## [Listed entries]
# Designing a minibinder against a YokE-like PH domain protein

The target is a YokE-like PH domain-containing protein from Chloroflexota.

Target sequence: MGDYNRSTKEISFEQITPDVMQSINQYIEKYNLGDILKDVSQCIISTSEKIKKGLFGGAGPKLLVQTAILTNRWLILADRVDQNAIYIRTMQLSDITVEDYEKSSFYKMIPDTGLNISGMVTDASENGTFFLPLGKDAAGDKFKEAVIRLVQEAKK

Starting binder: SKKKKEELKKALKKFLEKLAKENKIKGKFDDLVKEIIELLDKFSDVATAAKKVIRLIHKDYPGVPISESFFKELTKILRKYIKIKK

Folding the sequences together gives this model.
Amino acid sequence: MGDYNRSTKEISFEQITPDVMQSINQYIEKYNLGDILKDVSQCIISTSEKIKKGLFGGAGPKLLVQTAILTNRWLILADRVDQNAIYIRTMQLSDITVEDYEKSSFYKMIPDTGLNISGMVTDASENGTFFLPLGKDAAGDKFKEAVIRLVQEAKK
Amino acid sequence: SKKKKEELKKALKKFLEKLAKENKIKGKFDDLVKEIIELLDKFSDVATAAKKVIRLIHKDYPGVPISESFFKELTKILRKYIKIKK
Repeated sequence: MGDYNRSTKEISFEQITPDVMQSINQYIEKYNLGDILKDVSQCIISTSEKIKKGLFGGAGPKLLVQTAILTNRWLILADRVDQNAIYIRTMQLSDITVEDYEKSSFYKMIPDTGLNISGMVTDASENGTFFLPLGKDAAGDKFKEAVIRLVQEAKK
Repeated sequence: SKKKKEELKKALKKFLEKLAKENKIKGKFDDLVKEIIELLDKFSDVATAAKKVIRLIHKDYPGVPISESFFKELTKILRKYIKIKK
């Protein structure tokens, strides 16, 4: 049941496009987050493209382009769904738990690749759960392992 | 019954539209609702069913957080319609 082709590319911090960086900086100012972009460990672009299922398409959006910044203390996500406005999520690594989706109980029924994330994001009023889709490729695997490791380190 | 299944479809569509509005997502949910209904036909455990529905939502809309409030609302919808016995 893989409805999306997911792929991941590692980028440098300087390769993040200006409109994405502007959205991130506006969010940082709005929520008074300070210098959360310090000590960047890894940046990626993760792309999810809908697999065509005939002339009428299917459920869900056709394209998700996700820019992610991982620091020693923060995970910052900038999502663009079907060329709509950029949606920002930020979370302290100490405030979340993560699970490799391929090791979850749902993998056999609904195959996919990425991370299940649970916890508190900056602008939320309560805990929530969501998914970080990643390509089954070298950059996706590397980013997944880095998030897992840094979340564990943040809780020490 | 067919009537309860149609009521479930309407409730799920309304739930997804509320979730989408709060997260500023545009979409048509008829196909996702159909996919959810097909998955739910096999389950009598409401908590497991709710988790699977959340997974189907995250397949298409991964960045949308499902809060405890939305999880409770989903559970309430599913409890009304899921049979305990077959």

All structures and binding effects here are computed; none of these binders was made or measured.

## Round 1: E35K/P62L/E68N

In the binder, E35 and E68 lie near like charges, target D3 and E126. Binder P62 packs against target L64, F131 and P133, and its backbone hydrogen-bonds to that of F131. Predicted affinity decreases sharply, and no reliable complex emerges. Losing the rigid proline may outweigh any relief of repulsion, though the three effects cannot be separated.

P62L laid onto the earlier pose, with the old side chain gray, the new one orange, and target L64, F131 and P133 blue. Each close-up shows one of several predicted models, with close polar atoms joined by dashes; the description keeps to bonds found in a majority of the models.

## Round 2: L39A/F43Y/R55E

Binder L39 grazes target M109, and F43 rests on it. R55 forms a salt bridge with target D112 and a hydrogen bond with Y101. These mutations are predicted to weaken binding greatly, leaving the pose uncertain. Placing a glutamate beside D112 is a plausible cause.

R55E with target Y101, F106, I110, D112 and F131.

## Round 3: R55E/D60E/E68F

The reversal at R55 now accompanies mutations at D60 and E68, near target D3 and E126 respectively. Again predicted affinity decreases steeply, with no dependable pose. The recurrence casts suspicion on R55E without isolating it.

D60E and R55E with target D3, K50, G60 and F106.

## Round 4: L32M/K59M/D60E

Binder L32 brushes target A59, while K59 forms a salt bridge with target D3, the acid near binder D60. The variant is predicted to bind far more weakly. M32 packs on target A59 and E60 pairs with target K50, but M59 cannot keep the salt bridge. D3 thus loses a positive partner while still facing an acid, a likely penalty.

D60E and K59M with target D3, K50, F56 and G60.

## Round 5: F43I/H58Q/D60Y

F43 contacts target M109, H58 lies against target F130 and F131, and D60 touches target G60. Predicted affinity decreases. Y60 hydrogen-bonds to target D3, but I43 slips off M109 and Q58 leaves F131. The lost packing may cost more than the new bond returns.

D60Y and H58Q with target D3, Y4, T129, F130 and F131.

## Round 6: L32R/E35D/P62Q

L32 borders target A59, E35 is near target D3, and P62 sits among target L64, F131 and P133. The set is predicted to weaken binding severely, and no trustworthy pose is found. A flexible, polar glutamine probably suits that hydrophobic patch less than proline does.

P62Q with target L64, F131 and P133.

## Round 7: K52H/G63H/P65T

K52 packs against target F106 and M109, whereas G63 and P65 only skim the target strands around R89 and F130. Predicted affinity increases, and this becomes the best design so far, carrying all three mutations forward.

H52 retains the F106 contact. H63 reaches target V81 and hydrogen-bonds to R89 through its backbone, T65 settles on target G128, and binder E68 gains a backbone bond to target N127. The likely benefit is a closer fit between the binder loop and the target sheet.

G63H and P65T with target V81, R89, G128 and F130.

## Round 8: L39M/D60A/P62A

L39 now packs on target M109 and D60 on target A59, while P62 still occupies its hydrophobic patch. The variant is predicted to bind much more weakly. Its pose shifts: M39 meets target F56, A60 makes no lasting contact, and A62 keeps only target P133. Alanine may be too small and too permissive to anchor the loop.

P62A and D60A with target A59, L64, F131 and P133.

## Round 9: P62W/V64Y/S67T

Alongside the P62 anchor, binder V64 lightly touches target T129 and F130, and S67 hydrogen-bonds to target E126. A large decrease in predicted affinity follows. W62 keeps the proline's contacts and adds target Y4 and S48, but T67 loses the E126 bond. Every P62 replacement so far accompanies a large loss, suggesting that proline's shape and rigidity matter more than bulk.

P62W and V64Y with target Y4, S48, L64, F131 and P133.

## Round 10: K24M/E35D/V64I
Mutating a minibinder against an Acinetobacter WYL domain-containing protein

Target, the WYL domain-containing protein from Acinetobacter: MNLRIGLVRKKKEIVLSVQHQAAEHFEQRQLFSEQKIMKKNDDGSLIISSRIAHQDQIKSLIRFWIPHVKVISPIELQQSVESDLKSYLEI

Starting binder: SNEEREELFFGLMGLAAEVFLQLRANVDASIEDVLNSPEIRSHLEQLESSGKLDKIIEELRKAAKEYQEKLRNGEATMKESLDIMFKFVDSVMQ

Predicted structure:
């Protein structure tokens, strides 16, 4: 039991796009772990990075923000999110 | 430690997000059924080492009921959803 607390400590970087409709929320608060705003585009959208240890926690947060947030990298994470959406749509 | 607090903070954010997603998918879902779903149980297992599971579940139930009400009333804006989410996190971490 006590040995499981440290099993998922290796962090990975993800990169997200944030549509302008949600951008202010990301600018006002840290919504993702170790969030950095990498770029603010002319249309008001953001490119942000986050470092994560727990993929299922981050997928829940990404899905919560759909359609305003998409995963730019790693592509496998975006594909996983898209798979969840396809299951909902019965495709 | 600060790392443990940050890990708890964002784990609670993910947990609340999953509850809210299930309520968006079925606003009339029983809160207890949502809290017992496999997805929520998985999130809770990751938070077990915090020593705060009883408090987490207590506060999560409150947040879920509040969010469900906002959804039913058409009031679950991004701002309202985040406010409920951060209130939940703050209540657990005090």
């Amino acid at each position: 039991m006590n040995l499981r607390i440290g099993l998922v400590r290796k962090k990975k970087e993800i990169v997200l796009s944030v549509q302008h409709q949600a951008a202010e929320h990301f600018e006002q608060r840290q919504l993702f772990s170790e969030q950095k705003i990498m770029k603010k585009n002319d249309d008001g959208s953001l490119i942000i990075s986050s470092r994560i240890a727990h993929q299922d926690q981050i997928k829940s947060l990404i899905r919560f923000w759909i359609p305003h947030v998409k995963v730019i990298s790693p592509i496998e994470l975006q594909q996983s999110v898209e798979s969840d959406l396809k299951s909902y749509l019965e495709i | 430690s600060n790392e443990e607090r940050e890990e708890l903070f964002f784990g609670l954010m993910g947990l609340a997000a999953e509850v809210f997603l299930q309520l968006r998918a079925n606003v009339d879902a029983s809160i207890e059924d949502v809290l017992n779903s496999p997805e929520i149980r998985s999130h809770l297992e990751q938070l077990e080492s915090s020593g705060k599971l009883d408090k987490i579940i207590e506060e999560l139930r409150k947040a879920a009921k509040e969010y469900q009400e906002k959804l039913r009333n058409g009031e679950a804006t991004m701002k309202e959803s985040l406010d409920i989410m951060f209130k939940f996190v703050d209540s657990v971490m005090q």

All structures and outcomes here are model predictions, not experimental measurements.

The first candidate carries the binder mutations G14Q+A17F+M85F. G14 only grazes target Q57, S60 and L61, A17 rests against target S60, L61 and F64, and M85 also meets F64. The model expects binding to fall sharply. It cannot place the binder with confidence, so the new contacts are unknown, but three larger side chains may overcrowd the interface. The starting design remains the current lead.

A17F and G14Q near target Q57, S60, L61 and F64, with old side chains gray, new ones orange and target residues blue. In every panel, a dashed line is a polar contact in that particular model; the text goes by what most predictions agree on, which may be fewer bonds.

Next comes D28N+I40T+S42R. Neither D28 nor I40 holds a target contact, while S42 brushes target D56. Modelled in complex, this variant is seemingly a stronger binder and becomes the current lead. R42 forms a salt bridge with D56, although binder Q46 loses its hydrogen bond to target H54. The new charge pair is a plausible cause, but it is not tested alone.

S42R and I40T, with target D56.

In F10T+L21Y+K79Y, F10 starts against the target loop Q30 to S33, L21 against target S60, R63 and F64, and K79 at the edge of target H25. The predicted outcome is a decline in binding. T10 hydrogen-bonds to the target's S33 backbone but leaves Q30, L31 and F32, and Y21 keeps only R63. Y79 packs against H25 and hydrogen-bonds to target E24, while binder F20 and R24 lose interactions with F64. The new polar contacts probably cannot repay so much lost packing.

## [Task brief]
When the word "hydrophobic" shows up in a line of the entries, pull that line out.

## [Answer]
L32 borders target A59, E35 is near target D3, and P62 sits among target L64, F131 and P133. The set is predicted to weaken binding severely, and no trustworthy pose is found. A flexible, polar glutamine probably suits that hydrophobic patch less than proline does.
L39 now packs on target M109 and D60 on target A59, while P62 still occupies its hydrophobic patch. The variant is predicted to bind much more weakly. Its pose shifts: M39 meets target F56, A60 makes no lasting contact, and A62 keeps only target P133. Alanine may be too small and too permissive to anchor the loop.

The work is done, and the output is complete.